Breakfast with John F Kennedy at the Berlin Bristol


This pictures shows US President John F Kenned,  Mayor Willy Brandt and Chancellor West Germany's Konrad Adenauer in the Gobelin Halle restaurant of the Kempinski Bristol in Berlin in 1963. The Kempinski Bristol had risen from the desolation of the war and opened as modern Germany's first five-star hotel in 1952. The previous Bristol, in Unter den Linden, had been destroyed by the massive allied bombing of the city.  

"Even John F. Kennedy appreciated the relaxed atmosphere of our Gobelin Halle," the hotel says , and they now have a special John F. Kennedy breakfast on the menu. It's a modest meal: croisants, fruit salad and a hot drink.

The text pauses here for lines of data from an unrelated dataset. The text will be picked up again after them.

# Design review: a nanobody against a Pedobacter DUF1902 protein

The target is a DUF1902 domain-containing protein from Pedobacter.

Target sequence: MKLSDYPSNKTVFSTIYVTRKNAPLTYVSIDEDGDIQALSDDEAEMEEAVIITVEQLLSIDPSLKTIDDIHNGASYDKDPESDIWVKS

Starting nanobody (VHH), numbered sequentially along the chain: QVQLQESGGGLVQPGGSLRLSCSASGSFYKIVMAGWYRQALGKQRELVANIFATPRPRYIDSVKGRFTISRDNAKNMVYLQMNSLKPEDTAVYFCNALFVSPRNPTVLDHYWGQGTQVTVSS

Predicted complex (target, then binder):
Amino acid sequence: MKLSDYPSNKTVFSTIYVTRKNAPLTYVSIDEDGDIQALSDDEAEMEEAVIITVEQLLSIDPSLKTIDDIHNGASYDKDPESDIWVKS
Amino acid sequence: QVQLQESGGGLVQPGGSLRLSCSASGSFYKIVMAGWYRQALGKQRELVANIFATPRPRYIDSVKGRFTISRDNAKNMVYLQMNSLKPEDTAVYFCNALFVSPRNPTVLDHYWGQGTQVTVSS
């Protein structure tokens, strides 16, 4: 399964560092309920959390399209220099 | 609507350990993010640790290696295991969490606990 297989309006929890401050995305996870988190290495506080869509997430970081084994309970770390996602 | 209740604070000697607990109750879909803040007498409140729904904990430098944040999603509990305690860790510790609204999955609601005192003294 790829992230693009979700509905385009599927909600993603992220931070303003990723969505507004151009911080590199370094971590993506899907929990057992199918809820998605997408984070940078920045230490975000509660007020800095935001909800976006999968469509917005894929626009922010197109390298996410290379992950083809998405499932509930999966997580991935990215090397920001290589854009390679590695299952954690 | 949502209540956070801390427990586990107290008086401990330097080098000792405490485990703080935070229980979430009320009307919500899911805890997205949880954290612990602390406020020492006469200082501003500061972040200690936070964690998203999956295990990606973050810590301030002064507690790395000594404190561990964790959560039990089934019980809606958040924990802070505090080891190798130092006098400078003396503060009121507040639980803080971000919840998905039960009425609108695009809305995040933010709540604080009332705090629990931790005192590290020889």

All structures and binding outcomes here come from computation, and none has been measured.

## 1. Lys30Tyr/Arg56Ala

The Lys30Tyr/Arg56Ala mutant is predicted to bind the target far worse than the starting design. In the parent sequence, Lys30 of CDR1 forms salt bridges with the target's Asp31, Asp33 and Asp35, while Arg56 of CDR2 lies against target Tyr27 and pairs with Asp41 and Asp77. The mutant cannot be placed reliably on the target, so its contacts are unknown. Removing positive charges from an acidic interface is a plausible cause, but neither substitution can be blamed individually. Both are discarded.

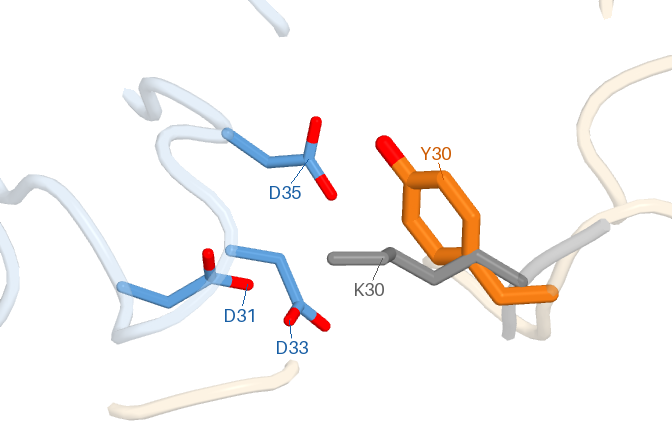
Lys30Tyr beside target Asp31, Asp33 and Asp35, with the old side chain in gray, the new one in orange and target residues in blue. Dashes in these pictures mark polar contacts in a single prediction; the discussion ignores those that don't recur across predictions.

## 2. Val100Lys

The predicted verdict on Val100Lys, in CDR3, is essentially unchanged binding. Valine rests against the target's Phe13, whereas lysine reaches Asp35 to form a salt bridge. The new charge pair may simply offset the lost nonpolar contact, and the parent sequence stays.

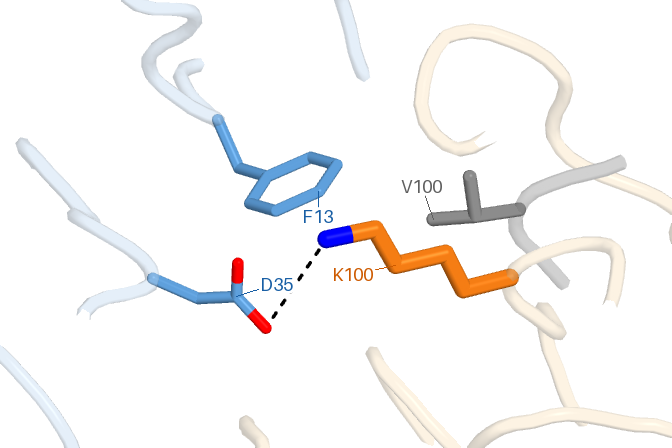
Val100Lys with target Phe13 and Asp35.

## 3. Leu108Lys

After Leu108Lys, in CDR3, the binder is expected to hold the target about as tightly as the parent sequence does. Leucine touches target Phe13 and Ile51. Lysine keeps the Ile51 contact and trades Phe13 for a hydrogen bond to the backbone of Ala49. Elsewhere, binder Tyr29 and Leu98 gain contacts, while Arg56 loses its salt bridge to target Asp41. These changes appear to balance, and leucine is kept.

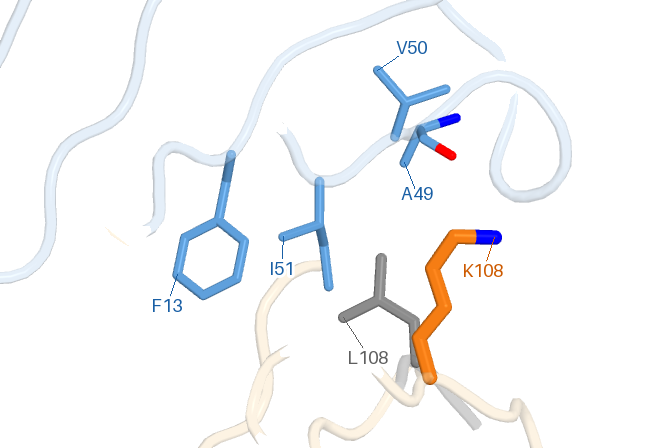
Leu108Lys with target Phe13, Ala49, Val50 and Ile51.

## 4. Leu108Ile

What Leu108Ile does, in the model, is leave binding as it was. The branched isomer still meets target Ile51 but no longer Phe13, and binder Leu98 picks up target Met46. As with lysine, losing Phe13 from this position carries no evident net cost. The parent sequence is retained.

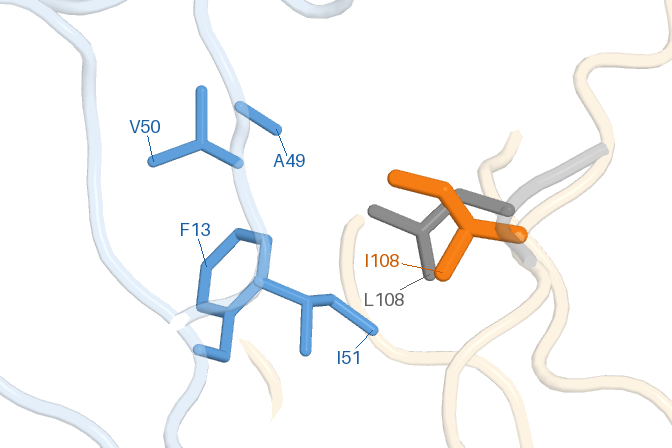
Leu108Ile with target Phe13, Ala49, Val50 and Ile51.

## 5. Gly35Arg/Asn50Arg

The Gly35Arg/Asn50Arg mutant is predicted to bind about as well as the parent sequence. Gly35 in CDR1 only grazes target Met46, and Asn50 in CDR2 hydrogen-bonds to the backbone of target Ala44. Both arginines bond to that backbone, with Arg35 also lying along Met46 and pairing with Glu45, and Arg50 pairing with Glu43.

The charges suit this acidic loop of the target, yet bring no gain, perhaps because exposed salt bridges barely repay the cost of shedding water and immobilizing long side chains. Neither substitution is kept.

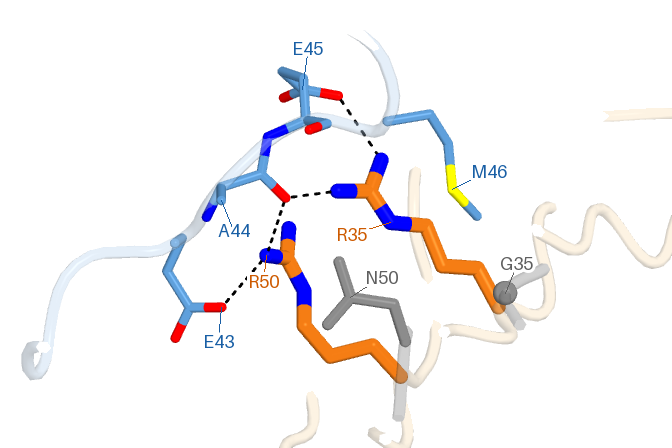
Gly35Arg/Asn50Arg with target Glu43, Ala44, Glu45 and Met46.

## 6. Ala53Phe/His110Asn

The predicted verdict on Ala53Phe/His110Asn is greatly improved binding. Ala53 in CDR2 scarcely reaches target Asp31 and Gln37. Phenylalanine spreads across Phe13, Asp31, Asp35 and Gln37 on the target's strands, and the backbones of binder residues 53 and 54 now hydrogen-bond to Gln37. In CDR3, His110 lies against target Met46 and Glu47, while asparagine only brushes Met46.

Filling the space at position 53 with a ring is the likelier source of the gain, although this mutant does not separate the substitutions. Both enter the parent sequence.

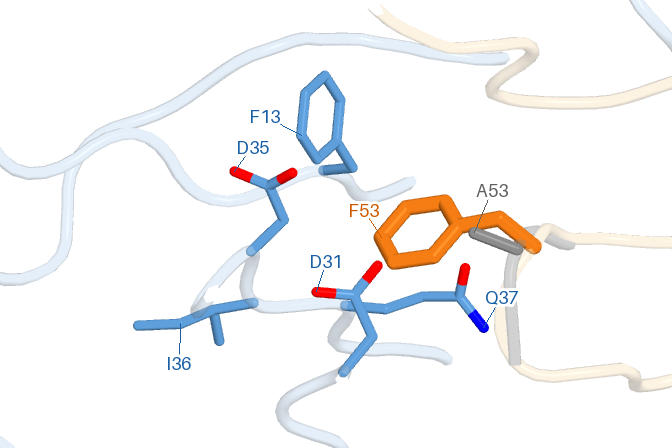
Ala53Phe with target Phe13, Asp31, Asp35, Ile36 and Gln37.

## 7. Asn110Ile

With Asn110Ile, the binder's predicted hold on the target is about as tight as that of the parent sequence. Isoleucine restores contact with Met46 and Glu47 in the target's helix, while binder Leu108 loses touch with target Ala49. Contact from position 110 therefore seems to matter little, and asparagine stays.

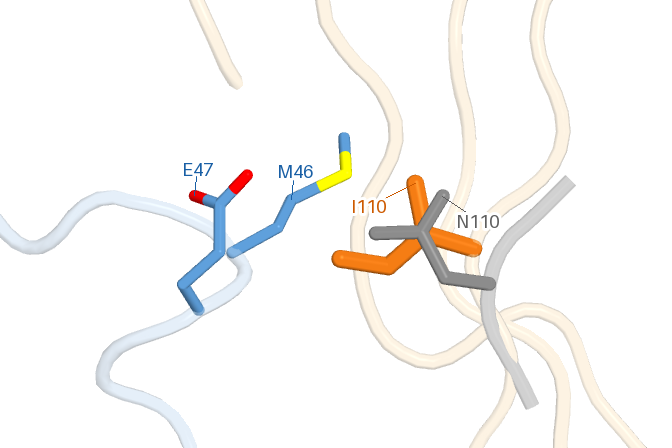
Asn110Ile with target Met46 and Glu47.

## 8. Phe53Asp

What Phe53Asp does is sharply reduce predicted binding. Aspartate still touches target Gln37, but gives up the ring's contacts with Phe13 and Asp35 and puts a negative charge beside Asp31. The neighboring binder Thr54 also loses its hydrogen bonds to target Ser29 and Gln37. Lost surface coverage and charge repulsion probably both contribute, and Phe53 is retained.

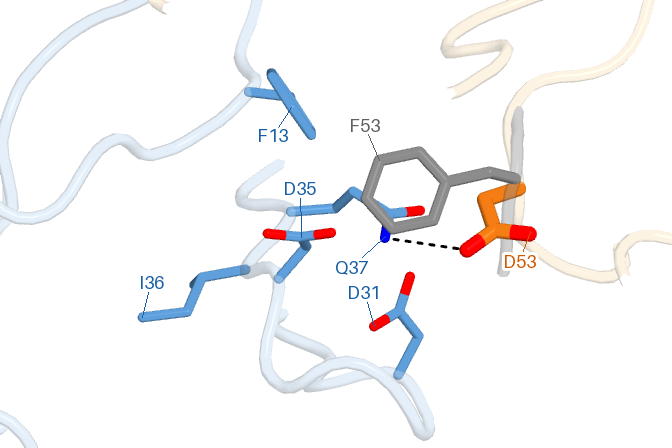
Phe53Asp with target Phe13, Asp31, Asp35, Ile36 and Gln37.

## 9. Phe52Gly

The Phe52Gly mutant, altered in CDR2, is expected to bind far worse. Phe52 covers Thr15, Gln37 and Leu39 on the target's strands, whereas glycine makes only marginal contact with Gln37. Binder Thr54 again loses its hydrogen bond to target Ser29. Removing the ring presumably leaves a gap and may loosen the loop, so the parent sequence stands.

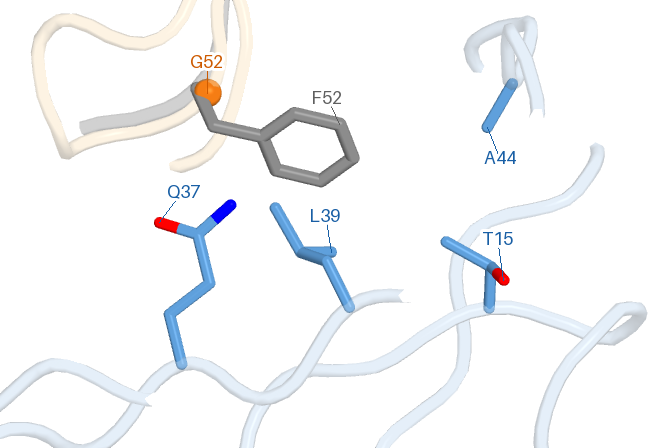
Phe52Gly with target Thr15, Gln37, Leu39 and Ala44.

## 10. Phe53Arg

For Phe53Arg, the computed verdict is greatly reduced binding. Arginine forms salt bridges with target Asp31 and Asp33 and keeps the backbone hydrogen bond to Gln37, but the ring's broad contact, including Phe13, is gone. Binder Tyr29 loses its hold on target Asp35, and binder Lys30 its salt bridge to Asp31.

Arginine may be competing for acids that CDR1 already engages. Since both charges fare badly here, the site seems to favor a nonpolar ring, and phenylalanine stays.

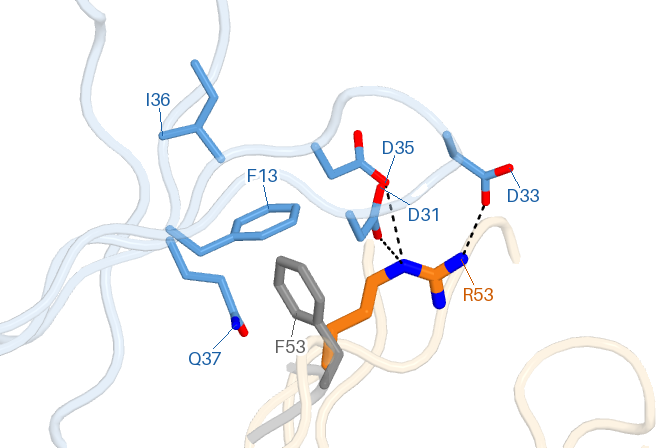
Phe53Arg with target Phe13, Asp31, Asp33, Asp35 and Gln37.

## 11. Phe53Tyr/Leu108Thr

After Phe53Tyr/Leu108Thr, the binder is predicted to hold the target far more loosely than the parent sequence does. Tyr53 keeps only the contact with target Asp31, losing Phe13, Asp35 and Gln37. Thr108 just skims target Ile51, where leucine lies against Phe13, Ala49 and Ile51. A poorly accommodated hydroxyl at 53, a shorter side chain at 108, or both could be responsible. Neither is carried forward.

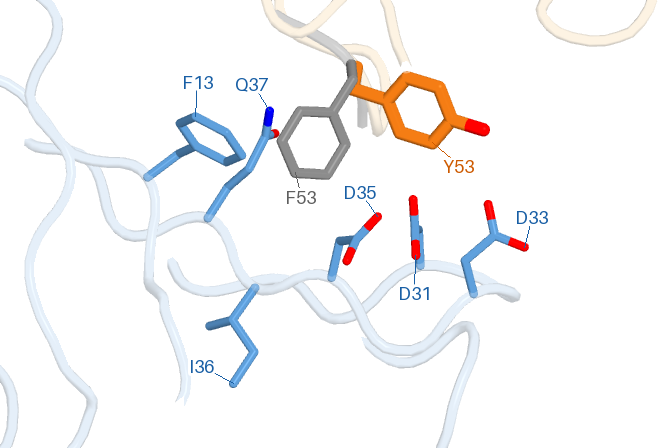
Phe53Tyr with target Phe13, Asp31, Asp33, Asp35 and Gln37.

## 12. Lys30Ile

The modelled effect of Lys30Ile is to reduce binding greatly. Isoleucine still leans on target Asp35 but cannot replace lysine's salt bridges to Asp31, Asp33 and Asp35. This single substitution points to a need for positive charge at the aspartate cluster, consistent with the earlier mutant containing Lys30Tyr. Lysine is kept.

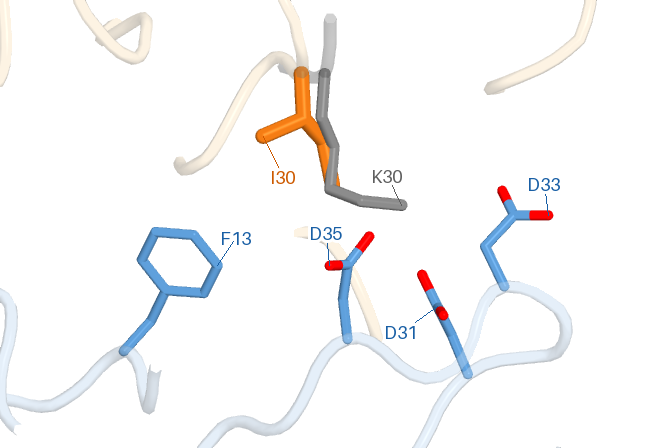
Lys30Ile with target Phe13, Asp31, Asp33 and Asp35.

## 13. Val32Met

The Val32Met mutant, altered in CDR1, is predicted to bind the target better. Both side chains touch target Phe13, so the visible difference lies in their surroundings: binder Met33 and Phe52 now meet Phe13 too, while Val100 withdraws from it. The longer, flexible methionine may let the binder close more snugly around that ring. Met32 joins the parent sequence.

The story of the old Bristol is told in 'Krupp's Dying Shame', Chapter 4 in High Times at the Hotel Bristol.

Sunday, 15 September 2013

Starwoods gets Odessa Bristol


Starwoods is about to open it second hotel in Ukraine, adding the Bristol in the Black Sea resort of Odessa to the Four Points in Zaporozhye, some 500 miles northeast on the Dnieper.
The hotel on Pushkinskaya Street is an elaborate Italianate building from 1894 that we have remarked on before. Renovation for Starwoods Luxury Collection will include a new bar and restaurant plus around 10,000 square feet of meeting space and will re-open in 2014.
It promises to offer "Authentic Travel Experiences to Global Explorers" –- and there was us thinking that, as travel experiences go, it had been pretty authentic up till now, especially when it was the Krasnaya in Soviet times.

Friday, 13 September 2013

Brendan Behan naked at the NY Bristol

Hotel Bristol, New York, no longer exists. 















"How bad a boozer was Brendan Behan?" asks the New York Post of the Irish playwrite, answering its own question with: "Bad enough to get himself banned from both the St. Patrick’s Day Parade and the Bristol Hotel, where he ran naked through the lobby."

This comes from a report today about a new play, Brendan in Chelsea, about 24 hours of his stay in the Chelsea, which was the last New York hotel that would have him. The play is written by his niece, Janet, and its star and director is Adrian Dunbar. It plays at the Acorn Theatre, New York, until Oct 6.

Behan, who described himself as “a drinker with a writing problem”, died in 1964 aged 41.